Danish Students Abroad (DSA) is a non-profit and membership based interest organization. DSA works to advise and represent its Danish students before, during and after their educational stay abroad.

==Organization==
DSA was founded in 2012 and counts members of all ages and at all stages of education. The daily operation is led by a board of Danish students who is currently studying or has already studied abroad. Their work revolves around four pillars: advisory, political representation, community building and career bridging.

DSA's funding stems from membership fees and grants. DSA has received grants from a number of Danish foundations, amongst others “Hedorfs Fond”.

==Activities and events==
DSA hosts a wide range of events in Denmark and abroad. In 2013, DSA hosted its first career conference in an attempt to strengthen the ties between Danish students who have studied abroad and the Danish private sector. In 2013, the event was opened by then minister from the Social Liberal Party, Morten Østergaard. In addition, DSA hosts “Open House” events in England for Danish students wishing to attend a British university. The events are made up of guided tours of university campuses at prominent institutions in London as well as visits to Cambridge or Oxford.

==Political engagements==
DSA regularly attends meeting with government agencies and political spokespeople for education and research
.

The organization drew attention in 2013 when it proclaimed itself in favour of an EU court ruling that meant that Danish students are entitled to “student grants” (SU), even if they have not lived in Denmark for the past 10 years. Furthermore, DSA has advocated for balancing the conversion of the International Baccalaureate to the Danish 12-point grading scale. As of the last improvement to the scale, made over the summer of 2017, demands for further balancing has been put on hold.

Following the Brexit referendum in June 2016, DSA worked to ensure that the political decision would not affect Danish students chances of going abroad to British universities.

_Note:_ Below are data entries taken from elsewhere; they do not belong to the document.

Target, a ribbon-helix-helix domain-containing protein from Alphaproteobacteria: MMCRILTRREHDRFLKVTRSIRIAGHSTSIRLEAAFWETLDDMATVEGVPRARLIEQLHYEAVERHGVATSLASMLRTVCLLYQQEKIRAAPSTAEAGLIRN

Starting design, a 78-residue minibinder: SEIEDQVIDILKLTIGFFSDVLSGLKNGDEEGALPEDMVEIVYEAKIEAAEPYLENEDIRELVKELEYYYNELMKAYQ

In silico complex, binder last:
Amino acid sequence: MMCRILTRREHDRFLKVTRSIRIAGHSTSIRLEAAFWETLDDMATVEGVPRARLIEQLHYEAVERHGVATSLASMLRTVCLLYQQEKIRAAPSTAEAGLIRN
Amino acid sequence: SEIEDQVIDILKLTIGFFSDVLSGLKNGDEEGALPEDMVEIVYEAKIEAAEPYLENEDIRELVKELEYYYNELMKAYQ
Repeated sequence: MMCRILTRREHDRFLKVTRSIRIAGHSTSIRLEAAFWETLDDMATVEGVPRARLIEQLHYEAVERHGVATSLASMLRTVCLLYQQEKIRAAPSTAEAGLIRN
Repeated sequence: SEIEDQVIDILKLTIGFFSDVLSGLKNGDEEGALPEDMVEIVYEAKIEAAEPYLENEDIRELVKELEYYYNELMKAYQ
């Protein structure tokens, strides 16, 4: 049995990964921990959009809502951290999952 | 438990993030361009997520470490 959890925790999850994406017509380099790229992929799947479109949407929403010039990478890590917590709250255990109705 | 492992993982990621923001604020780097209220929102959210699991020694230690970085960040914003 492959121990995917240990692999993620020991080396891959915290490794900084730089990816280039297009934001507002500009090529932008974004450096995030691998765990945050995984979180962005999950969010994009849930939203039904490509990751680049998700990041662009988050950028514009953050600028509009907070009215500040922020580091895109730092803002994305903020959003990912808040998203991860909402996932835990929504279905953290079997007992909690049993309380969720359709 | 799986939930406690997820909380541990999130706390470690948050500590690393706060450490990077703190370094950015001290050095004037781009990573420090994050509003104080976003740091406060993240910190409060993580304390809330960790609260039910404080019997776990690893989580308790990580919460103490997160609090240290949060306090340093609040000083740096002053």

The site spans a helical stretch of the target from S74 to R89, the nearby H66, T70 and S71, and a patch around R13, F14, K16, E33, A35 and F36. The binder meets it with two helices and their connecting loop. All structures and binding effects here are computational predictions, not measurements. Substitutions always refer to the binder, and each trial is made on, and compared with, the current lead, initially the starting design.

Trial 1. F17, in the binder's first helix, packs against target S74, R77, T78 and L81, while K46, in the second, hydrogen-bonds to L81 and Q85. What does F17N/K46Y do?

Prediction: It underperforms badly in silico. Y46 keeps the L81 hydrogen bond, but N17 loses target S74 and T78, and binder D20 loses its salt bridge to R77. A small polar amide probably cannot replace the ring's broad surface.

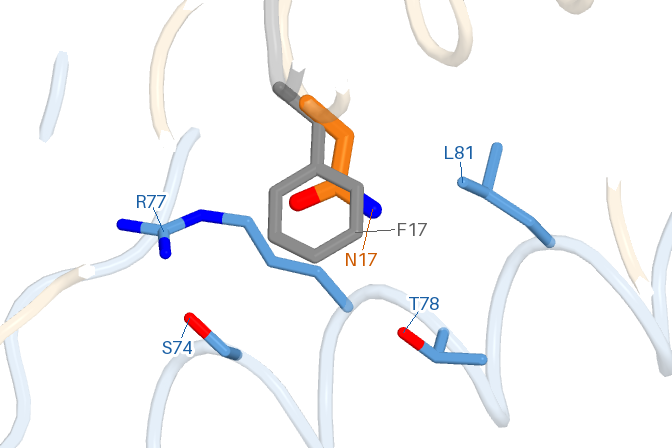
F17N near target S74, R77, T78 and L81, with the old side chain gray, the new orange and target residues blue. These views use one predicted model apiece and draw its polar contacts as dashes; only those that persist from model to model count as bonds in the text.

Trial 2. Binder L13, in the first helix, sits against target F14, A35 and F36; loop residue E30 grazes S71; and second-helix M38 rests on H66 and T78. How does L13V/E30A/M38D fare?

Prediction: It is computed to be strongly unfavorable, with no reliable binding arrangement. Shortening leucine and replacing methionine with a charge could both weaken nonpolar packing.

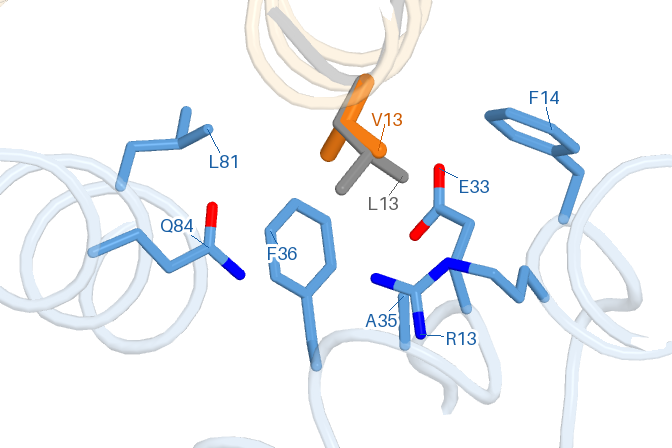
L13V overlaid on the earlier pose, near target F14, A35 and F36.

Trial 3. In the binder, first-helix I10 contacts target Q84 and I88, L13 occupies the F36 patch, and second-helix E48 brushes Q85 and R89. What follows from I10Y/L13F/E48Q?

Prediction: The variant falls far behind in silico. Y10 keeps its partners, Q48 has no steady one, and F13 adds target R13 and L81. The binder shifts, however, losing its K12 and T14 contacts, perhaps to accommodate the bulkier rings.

Since then, DSA has collaborated with the non-profit student consultancy 180 Degrees Consulting at King's College London and has initiated a collaboration with Netherlands Worldwide Students, Association of Norwegian Students Abroad and Sweden International Students and Alumni to collaborate on the potential consequences of Brexit.

In 2017, DSA achieved a political victory as cuts to the foreign stipend for Danish master's degree students were withheld.

Finally, DSA remains critical of “retskravet”, a mechanism that ensures Danish bachelor's degree students guaranteed access to the same master's degree within a year, but at the expense of students with a foreign degree and high merits.